What is being asked: Below are some entries. Copy each line in them that holds "TusB".

Material supplied:
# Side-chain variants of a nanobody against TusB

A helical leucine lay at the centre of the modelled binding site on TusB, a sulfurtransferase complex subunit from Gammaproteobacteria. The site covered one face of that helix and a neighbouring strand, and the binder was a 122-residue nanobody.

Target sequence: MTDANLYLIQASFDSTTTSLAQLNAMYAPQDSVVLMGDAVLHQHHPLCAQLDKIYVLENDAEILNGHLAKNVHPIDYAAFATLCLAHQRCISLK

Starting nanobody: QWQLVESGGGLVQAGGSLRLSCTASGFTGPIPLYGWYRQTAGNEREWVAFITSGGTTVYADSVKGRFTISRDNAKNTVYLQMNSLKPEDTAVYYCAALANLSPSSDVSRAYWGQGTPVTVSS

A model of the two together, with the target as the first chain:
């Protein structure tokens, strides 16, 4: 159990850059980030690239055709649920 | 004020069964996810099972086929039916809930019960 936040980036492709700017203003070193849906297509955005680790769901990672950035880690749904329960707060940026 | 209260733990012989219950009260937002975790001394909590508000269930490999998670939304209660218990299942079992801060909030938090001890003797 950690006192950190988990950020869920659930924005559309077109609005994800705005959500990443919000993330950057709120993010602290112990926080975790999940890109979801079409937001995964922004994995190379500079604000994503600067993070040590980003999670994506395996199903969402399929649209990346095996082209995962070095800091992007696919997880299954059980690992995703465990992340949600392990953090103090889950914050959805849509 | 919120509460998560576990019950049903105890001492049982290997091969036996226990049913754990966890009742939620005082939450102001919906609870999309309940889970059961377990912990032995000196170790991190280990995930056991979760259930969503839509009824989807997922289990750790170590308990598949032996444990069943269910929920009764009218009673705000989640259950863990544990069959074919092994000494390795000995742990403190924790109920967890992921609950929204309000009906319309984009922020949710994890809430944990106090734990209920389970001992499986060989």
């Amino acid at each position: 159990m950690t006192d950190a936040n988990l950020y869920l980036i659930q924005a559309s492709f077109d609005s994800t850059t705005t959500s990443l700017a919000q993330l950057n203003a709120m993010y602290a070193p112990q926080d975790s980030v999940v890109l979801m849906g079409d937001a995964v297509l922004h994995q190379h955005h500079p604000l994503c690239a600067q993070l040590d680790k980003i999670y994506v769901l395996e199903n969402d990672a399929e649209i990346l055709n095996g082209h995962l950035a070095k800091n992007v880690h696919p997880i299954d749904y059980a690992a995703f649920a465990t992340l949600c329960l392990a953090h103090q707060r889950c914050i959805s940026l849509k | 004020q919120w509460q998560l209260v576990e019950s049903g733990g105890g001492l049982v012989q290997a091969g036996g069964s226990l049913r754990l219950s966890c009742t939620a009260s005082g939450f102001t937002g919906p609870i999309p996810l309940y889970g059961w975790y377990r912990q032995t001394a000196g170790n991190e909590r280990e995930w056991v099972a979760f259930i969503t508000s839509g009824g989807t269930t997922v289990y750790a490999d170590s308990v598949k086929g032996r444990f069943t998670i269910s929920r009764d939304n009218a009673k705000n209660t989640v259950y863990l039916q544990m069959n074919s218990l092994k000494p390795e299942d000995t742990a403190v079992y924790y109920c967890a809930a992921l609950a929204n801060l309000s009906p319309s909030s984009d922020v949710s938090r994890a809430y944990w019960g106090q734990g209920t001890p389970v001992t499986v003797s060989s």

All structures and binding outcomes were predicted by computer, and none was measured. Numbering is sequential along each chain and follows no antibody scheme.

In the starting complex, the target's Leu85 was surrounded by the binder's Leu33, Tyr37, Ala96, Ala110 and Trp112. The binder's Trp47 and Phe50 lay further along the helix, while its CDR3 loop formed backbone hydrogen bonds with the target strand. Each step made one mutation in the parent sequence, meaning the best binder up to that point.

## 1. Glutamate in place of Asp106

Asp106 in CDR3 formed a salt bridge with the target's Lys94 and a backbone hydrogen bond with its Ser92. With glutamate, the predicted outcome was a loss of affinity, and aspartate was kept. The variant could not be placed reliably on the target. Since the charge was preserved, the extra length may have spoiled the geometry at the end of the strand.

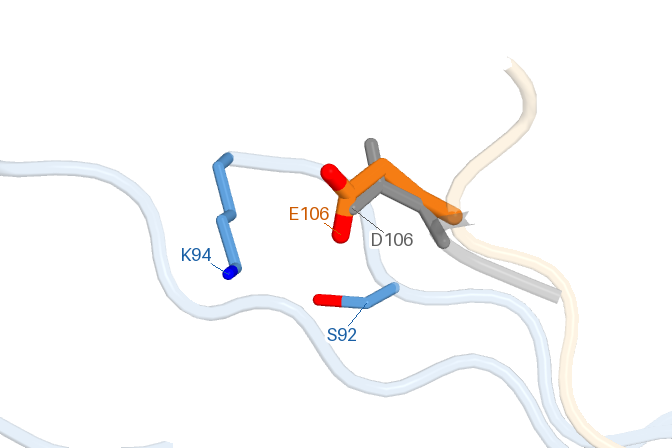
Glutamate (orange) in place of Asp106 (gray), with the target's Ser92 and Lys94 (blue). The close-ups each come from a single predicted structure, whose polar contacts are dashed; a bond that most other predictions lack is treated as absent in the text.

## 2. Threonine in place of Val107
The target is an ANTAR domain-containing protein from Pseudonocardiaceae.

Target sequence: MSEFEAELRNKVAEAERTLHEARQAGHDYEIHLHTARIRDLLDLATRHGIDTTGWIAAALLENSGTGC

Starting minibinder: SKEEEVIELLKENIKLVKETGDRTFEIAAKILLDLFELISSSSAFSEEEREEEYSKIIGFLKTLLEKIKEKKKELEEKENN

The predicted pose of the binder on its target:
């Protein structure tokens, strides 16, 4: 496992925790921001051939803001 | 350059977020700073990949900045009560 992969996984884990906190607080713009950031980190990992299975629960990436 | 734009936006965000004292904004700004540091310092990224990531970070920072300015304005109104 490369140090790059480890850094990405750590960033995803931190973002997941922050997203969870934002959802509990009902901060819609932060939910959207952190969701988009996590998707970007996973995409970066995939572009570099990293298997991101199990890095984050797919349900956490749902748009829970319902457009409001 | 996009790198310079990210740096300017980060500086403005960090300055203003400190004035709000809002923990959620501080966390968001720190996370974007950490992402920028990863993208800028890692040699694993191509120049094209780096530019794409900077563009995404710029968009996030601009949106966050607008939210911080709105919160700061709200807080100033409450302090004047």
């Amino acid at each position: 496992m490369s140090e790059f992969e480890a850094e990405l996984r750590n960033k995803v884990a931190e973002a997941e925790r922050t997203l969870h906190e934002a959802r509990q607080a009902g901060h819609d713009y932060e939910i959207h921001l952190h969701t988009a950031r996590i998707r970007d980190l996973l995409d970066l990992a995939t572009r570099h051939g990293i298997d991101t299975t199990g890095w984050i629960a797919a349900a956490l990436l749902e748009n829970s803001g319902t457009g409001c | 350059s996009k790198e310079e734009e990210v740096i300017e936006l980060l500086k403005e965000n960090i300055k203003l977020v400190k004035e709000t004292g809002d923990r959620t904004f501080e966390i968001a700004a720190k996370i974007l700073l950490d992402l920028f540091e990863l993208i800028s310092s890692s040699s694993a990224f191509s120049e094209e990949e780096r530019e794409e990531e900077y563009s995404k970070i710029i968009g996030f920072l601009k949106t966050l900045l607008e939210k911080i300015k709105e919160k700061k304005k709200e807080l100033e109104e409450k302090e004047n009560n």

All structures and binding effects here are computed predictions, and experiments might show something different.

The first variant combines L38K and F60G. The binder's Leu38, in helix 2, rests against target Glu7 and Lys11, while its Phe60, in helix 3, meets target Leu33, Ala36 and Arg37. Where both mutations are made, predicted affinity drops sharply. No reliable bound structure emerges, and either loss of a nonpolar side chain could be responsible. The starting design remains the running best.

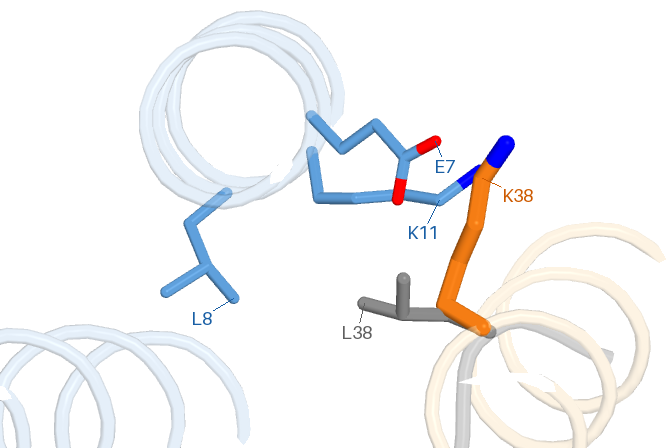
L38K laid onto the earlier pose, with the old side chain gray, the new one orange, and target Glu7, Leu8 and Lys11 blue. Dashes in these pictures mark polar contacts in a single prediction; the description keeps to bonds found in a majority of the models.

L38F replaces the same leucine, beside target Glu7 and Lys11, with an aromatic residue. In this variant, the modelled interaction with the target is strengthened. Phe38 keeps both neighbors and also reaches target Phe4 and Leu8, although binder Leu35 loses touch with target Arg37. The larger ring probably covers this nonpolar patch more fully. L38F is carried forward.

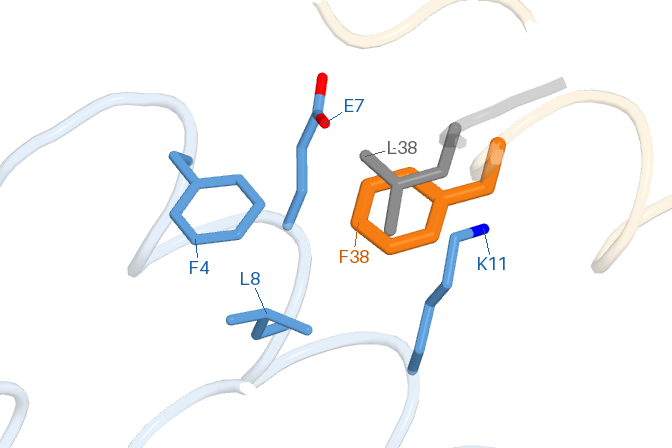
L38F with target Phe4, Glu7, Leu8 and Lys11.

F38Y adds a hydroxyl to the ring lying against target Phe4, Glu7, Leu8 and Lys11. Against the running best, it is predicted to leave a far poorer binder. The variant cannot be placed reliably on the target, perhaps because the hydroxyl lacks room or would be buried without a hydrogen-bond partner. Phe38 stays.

Response area:
# Side-chain variants of a nanobody against TusB
A helical leucine lay at the centre of the modelled binding site on TusB, a sulfurtransferase complex subunit from Gammaproteobacteria. The site covered one face of that helix and a neighbouring strand, and the binder was a 122-residue nanobody.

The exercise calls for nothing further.